**Work task**
Exactly as written, set down each line of the data below except its pictures.

**Source data**
+ + +

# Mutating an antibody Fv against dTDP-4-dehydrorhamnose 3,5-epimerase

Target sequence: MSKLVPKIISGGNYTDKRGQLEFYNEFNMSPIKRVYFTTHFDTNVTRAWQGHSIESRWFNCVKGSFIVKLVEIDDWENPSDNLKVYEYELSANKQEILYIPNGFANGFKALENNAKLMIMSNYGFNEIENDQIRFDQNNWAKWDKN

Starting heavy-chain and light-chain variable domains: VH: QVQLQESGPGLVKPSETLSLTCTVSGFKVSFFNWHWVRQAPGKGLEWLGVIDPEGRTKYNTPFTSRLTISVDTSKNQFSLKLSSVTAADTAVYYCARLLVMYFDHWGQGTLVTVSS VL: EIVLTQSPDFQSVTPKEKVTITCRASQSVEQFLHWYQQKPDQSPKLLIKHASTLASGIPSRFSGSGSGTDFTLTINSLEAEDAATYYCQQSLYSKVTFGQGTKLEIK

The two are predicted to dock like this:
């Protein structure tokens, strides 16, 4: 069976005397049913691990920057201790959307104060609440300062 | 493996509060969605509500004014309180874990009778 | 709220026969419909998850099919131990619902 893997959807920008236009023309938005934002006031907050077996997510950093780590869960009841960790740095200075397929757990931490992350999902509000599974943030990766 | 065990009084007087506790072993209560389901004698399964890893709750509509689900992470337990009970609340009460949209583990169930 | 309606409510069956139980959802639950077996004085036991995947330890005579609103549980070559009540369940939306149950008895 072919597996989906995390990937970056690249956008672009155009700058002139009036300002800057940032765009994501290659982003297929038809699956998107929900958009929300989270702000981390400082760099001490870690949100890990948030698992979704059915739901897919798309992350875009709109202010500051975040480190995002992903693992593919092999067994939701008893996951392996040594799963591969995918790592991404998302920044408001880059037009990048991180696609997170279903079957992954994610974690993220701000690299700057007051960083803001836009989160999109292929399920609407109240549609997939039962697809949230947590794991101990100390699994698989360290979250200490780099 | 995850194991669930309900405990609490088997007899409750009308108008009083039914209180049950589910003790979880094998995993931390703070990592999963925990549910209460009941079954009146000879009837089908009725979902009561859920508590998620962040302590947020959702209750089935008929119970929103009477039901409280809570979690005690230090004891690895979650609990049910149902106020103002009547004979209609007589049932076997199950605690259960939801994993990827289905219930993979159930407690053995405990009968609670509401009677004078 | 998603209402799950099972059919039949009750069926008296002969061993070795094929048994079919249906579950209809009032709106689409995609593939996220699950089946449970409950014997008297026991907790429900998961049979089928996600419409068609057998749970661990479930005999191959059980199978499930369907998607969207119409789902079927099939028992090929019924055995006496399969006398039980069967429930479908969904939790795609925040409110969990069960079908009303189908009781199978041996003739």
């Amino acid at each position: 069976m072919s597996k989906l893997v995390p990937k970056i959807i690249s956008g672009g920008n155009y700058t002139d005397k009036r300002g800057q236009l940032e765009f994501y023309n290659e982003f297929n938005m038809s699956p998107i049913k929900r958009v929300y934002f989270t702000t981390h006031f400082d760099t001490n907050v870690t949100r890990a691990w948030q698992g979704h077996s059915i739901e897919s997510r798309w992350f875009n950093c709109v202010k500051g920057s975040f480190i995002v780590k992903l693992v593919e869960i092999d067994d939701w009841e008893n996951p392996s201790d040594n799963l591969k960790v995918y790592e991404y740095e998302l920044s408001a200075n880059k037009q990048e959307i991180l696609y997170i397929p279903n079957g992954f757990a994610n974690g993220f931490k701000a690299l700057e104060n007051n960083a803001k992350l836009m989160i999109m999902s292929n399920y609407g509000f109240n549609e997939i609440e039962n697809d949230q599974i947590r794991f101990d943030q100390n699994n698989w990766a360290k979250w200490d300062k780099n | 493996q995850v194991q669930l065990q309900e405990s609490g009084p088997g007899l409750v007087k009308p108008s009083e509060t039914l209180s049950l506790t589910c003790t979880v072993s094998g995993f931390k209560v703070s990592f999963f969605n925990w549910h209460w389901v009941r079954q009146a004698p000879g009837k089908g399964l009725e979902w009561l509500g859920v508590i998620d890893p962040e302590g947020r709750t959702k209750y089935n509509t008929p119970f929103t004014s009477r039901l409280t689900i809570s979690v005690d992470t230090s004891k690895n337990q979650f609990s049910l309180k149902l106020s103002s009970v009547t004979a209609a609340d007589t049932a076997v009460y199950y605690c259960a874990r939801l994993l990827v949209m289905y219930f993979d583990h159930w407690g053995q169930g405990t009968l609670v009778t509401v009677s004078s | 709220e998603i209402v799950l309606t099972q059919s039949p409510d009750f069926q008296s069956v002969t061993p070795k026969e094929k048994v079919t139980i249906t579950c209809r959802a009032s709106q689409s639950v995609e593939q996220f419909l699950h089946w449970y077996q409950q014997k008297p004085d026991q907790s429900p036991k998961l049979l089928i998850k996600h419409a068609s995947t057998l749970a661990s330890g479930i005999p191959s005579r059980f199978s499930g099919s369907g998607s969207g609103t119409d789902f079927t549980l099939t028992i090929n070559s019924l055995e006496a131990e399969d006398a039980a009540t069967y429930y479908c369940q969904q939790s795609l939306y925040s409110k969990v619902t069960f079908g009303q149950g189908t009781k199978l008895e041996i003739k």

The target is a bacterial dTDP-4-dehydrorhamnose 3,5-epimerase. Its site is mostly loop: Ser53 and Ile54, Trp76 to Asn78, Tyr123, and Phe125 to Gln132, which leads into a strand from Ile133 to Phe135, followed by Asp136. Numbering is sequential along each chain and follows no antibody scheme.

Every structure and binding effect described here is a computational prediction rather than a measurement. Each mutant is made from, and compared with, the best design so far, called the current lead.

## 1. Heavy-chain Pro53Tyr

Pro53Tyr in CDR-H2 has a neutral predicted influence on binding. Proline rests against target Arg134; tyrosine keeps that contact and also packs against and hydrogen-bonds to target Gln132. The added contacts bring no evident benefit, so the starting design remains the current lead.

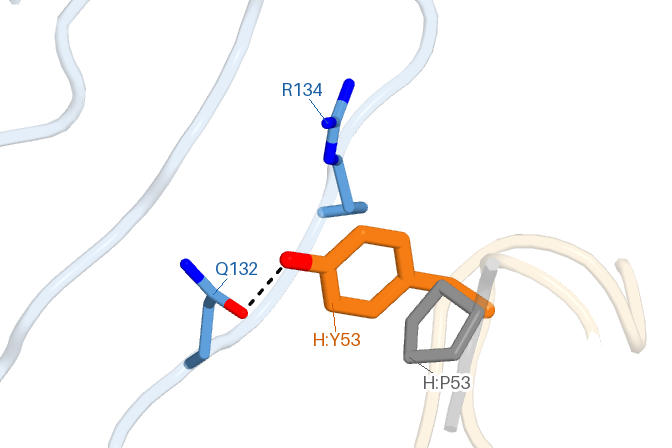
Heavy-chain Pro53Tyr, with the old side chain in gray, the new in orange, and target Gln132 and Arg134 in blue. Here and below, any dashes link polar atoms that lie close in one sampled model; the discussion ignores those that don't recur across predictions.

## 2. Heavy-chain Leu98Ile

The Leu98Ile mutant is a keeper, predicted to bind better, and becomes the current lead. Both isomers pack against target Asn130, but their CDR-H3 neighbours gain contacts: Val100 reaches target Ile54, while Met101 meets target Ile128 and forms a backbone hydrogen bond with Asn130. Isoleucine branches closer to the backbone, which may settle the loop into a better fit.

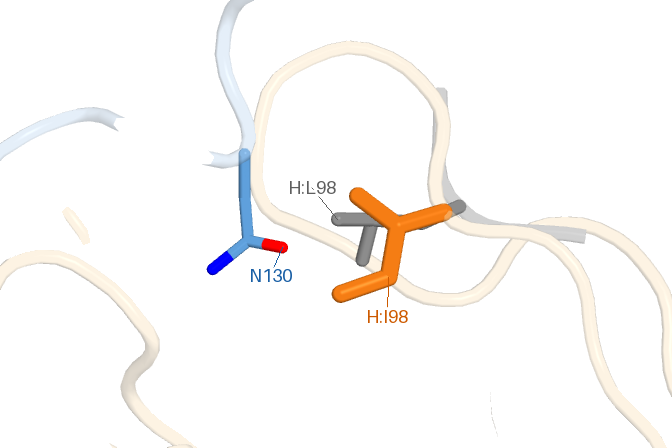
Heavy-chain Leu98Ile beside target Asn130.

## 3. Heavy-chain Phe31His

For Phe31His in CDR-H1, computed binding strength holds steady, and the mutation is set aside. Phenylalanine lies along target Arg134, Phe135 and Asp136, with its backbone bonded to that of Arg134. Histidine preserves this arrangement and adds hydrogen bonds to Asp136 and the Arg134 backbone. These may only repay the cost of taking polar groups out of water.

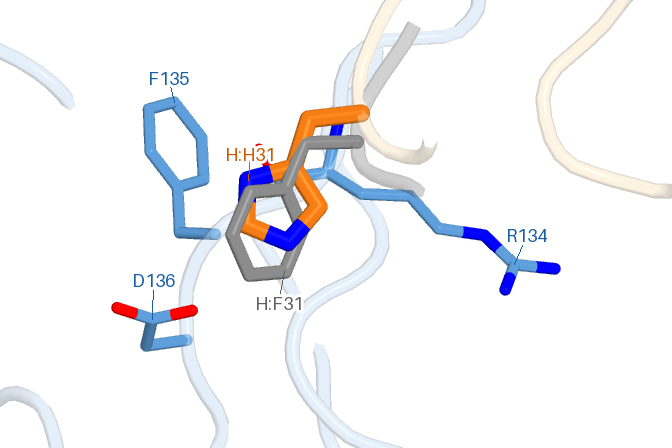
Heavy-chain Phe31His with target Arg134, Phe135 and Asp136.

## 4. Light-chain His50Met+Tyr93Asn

+ + +

**Your response**
# Mutating an antibody Fv against dTDP-4-dehydrorhamnose 3,5-epimerase

Target sequence: MSKLVPKIISGGNYTDKRGQLEFYNEFNMSPIKRVYFTTHFDTNVTRAWQGHSIESRWFNCVKGSFIVKLVEIDDWENPSDNLKVYEYELSANKQEILYIPNGFANGFKALENNAKLMIMSNYGFNEIENDQIRFDQNNWAKWDKN

Starting heavy-chain and light-chain variable domains: VH: QVQLQESGPGLVKPSETLSLTCTVSGFKVSFFNWHWVRQAPGKGLEWLGVIDPEGRTKYNTPFTSRLTISVDTSKNQFSLKLSSVTAADTAVYYCARLLVMYFDHWGQGTLVTVSS VL: EIVLTQSPDFQSVTPKEKVTITCRASQSVEQFLHWYQQKPDQSPKLLIKHASTLASGIPSRFSGSGSGTDFTLTINSLEAEDAATYYCQQSLYSKVTFGQGTKLEIK

The two are predicted to dock like this:
């Protein structure tokens, strides 16, 4: 069976005397049913691990920057201790959307104060609440300062 | 493996509060969605509500004014309180874990009778 | 709220026969419909998850099919131990619902 893997959807920008236009023309938005934002006031907050077996997510950093780590869960009841960790740095200075397929757990931490992350999902509000599974943030990766 | 065990009084007087506790072993209560389901004698399964890893709750509509689900992470337990009970609340009460949209583990169930 | 309606409510069956139980959802639950077996004085036991995947330890005579609103549980070559009540369940939306149950008895 072919597996989906995390990937970056690249956008672009155009700058002139009036300002800057940032765009994501290659982003297929038809699956998107929900958009929300989270702000981390400082760099001490870690949100890990948030698992979704059915739901897919798309992350875009709109202010500051975040480190995002992903693992593919092999067994939701008893996951392996040594799963591969995918790592991404998302920044408001880059037009990048991180696609997170279903079957992954994610974690993220701000690299700057007051960083803001836009989160999109292929399920609407109240549609997939039962697809949230947590794991101990100390699994698989360290979250200490780099 | 995850194991669930309900405990609490088997007899409750009308108008009083039914209180049950589910003790979880094998995993931390703070990592999963925990549910209460009941079954009146000879009837089908009725979902009561859920508590998620962040302590947020959702209750089935008929119970929103009477039901409280809570979690005690230090004891690895979650609990049910149902106020103002009547004979209609007589049932076997199950605690259960939801994993990827289905219930993979159930407690053995405990009968609670509401009677004078 | 998603209402799950099972059919039949009750069926008296002969061993070795094929048994079919249906579950209809009032709106689409995609593939996220699950089946449970409950014997008297026991907790429900998961049979089928996600419409068609057998749970661990479930005999191959059980199978499930369907998607969207119409789902079927099939028992090929019924055995006496399969006398039980069967429930479908969904939790795609925040409110969990069960079908009303189908009781199978041996003739």
């Amino acid at each position: 069976m072919s597996k989906l893997v995390p990937k970056i959807i690249s956008g672009g920008n155009y700058t002139d005397k009036r300002g800057q236009l940032e765009f994501y023309n290659e982003f297929n938005m038809s699956p998107i049913k929900r958009v929300y934002f989270t702000t981390h006031f400082d760099t001490n907050v870690t949100r890990a691990w948030q698992g979704h077996s059915i739901e897919s997510r798309w992350f875009n950093c709109v202010k500051g920057s975040f480190i995002v780590k992903l693992v593919e869960i092999d067994d939701w009841e008893n996951p392996s201790d040594n799963l591969k960790v995918y790592e991404y740095e998302l920044s408001a200075n880059k037009q990048e959307i991180l696609y997170i397929p279903n079957g992954f757990a994610n974690g993220f931490k701000a690299l700057e104060n007051n960083a803001k992350l836009m989160i999109m999902s292929n399920y609407g509000f109240n549609e997939i609440e039962n697809d949230q599974i947590r794991f101990d943030q100390n699994n698989w990766a360290k979250w200490d300062k780099n | 493996q995850v194991q669930l065990q309900e405990s609490g009084p088997g007899l409750v007087k009308p108008s009083e509060t039914l209180s049950l506790t589910c003790t979880v072993s094998g995993f931390k209560v703070s990592f999963f969605n925990w549910h209460w389901v009941r079954q009146a004698p000879g009837k089908g399964l009725e979902w009561l509500g859920v508590i998620d890893p962040e302590g947020r709750t959702k209750y089935n509509t008929p119970f929103t004014s009477r039901l409280t689900i809570s979690v005690d992470t230090s004891k690895n337990q979650f609990s049910l309180k149902l106020s103002s009970v009547t004979a209609a609340d007589t049932a076997v009460y199950y605690c259960a874990r939801l994993l990827v949209m289905y219930f993979d583990h159930w407690g053995q169930g405990t009968l609670v009778t509401v009677s004078s | 709220e998603i209402v799950l309606t099972q059919s039949p409510d009750f069926q008296s069956v002969t061993p070795k026969e094929k048994v079919t139980i249906t579950c209809r959802a009032s709106q689409s639950v995609e593939q996220f419909l699950h089946w449970y077996q409950q014997k008297p004085d026991q907790s429900p036991k998961l049979l089928i998850k996600h419409a068609s995947t057998l749970a661990s330890g479930i005999p191959s005579r059980f199978s499930g099919s369907g998607s969207g609103t119409d789902f079927t549980l099939t028992i090929n070559s019924l055995e006496a131990e399969d006398a039980a009540t069967y429930y479908c369940q969904q939790s795609l939306y925040s409110k969990v619902t069960f079908g009303q149950g189908t009781k199978l008895e041996i003739k």

The target is a bacterial dTDP-4-dehydrorhamnose 3,5-epimerase. Its site is mostly loop: Ser53 and Ile54, Trp76 to Asn78, Tyr123, and Phe125 to Gln132, which leads into a strand from Ile133 to Phe135, followed by Asp136. Numbering is sequential along each chain and follows no antibody scheme.

Every structure and binding effect described here is a computational prediction rather than a measurement. Each mutant is made from, and compared with, the best design so far, called the current lead.

## 1. Heavy-chain Pro53Tyr

Pro53Tyr in CDR-H2 has a neutral predicted influence on binding. Proline rests against target Arg134; tyrosine keeps that contact and also packs against and hydrogen-bonds to target Gln132. The added contacts bring no evident benefit, so the starting design remains the current lead.

Heavy-chain Pro53Tyr, with the old side chain in gray, the new in orange, and target Gln132 and Arg134 in blue. Here and below, any dashes link polar atoms that lie close in one sampled model; the discussion ignores those that don't recur across predictions.

## 2. Heavy-chain Leu98Ile

The Leu98Ile mutant is a keeper, predicted to bind better, and becomes the current lead. Both isomers pack against target Asn130, but their CDR-H3 neighbours gain contacts: Val100 reaches target Ile54, while Met101 meets target Ile128 and forms a backbone hydrogen bond with Asn130. Isoleucine branches closer to the backbone, which may settle the loop into a better fit.

Heavy-chain Leu98Ile beside target Asn130.

## 3. Heavy-chain Phe31His

For Phe31His in CDR-H1, computed binding strength holds steady, and the mutation is set aside. Phenylalanine lies along target Arg134, Phe135 and Asp136, with its backbone bonded to that of Arg134. Histidine preserves this arrangement and adds hydrogen bonds to Asp136 and the Arg134 backbone. These may only repay the cost of taking polar groups out of water.

Heavy-chain Phe31His with target Arg134, Phe135 and Asp136.

## 4. Light-chain His50Met+Tyr93Asn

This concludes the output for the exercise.